Justice Gavai said the apex court’s view was that sub-classification is permissible.
The petitioner’s counsel said the Constitution bench had directed states to formulate the policy and almost six months have passed since.
“We are not inclined,” the bench said.
When the counsel requested to withdraw the plea to file a representation before the authority concerned, which could decide on the issue, the bench allowed it.
He argued that states would not frame the policy and eventually the top court would have to intervene, to which the court said, “The legislators are there. Legislators can enact a law.”

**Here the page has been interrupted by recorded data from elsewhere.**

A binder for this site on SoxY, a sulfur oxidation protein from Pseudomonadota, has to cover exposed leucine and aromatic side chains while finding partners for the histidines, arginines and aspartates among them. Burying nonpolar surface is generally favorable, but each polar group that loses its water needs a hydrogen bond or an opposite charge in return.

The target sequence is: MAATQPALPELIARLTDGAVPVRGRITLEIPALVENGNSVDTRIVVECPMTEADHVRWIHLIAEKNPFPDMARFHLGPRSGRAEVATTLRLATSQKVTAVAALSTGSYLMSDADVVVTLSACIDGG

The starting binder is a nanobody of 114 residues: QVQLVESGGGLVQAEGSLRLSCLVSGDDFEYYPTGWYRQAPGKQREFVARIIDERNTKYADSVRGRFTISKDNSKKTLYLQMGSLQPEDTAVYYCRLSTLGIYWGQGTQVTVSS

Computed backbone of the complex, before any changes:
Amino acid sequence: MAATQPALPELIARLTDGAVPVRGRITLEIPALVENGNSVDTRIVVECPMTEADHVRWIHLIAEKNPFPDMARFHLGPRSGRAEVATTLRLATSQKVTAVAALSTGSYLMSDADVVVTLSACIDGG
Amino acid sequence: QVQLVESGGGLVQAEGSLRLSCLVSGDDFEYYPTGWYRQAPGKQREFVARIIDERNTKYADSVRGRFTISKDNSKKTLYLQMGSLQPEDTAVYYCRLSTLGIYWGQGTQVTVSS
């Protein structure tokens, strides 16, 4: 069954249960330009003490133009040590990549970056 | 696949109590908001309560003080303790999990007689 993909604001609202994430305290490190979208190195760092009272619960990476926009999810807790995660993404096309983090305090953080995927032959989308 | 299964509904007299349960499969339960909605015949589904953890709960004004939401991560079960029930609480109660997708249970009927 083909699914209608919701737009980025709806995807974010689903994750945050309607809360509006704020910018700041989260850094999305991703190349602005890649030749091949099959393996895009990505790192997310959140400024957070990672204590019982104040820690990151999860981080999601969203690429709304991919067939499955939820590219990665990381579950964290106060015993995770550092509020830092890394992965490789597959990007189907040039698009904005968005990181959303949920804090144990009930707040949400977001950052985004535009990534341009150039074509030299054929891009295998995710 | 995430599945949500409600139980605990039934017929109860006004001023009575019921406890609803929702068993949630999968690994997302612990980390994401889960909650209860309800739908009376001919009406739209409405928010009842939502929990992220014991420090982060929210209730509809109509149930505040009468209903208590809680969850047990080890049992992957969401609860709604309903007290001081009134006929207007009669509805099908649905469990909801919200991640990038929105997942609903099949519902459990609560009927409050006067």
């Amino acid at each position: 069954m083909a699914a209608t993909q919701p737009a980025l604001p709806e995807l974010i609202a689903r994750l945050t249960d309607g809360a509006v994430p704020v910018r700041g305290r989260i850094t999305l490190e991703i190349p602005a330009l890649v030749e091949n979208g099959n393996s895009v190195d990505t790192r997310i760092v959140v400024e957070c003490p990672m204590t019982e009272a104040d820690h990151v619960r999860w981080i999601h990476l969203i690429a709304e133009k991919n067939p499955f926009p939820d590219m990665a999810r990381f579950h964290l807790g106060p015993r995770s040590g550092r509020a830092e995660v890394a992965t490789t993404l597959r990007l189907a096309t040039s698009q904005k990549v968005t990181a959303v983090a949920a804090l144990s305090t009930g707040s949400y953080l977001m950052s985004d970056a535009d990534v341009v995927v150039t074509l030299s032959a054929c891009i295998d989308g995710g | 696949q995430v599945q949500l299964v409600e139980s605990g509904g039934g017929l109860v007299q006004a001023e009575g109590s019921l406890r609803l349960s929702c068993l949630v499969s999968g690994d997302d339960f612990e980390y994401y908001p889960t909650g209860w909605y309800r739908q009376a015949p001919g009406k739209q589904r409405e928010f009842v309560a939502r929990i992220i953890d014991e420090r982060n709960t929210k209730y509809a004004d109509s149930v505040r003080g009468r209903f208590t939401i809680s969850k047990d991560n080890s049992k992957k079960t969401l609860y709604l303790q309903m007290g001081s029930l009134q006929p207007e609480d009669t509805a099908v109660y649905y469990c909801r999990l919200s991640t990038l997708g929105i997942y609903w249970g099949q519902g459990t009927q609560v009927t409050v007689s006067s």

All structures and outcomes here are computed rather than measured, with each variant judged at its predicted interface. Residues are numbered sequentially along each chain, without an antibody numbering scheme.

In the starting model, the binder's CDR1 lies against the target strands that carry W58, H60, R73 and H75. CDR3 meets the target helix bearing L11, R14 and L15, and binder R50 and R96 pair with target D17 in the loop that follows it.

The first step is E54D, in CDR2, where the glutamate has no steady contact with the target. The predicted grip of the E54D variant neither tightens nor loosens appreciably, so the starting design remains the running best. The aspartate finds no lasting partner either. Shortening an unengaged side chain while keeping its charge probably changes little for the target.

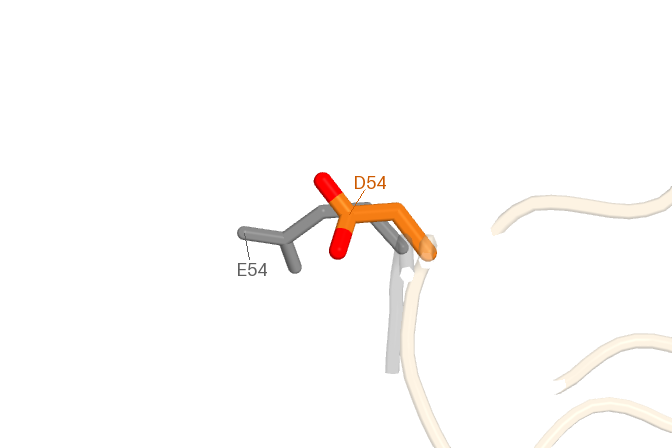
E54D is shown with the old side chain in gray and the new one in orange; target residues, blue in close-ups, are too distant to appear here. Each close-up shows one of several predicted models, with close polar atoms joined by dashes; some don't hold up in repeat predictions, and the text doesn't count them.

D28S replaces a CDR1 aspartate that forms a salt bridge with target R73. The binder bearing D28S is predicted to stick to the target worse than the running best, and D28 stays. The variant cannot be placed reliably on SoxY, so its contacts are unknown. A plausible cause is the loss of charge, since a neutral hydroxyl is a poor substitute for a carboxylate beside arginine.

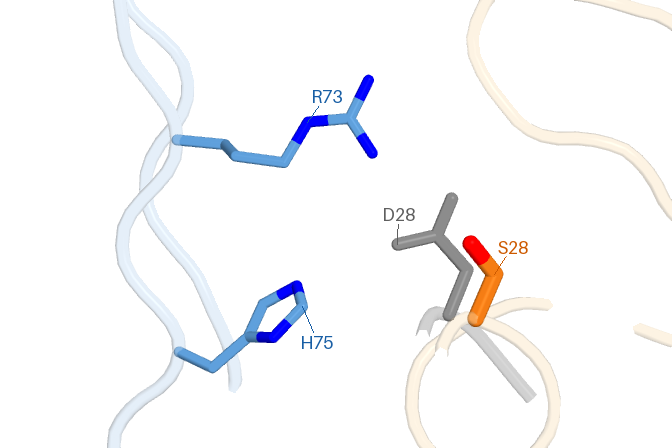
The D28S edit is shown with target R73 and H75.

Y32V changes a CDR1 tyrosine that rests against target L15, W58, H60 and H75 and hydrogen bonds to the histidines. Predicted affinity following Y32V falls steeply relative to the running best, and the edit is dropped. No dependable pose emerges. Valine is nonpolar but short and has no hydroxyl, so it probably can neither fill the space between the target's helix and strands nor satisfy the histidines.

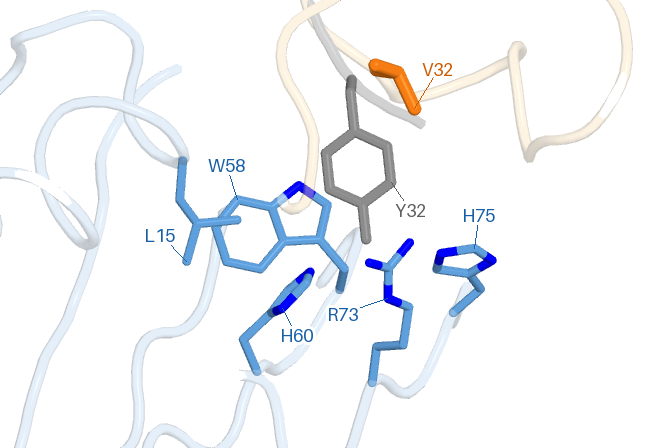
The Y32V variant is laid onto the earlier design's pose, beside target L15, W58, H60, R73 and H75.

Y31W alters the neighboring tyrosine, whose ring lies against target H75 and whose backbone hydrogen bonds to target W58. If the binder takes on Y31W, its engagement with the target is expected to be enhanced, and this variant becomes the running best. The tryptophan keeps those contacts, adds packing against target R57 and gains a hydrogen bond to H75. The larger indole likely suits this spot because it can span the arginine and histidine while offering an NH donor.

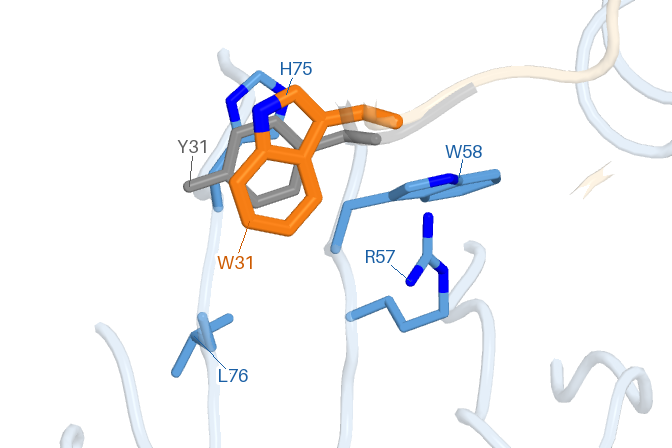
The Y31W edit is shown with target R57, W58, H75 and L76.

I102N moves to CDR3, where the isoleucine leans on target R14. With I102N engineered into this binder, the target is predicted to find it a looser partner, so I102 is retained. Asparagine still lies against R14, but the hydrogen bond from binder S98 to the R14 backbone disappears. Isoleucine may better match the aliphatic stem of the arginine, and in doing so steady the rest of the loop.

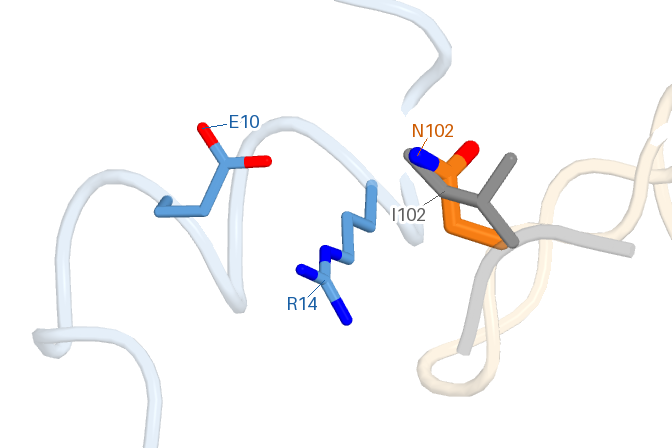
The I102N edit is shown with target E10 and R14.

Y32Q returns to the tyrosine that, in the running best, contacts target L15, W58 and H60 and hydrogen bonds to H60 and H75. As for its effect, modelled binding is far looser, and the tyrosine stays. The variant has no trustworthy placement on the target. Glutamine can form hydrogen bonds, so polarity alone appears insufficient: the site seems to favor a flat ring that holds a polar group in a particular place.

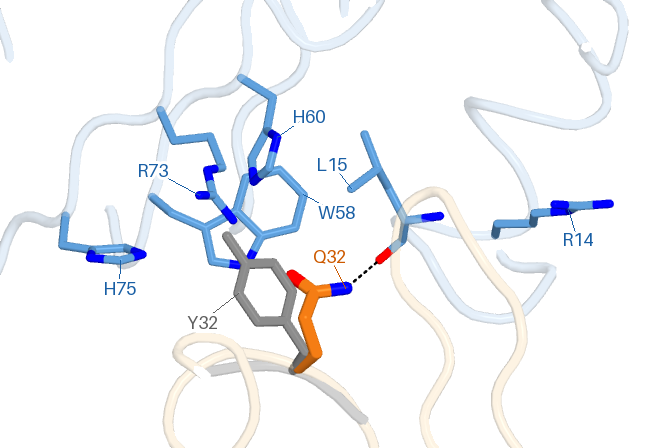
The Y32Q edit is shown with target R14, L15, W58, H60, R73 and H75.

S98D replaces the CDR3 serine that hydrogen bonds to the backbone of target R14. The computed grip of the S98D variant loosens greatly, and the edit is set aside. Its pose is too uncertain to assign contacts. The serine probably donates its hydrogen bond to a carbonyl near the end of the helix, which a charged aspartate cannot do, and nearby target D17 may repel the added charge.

On 1 August last year, the apex court’s verdict was clear on the states making a sub-classification on the basis of “quantifiable and demonstrable data” of backwardness and representation in government jobs and not on “whims” and as a matter of “political expediency.”
The seven-judge bench, by a majority of 6:1, set aside the apex court’s five-judge bench verdict of 2004 in the EV Chinnaiah vs state of Andhra Pradesh case which held no sub-classification of SCs could be allowed as they are a homogeneous class in themselves. (PTI)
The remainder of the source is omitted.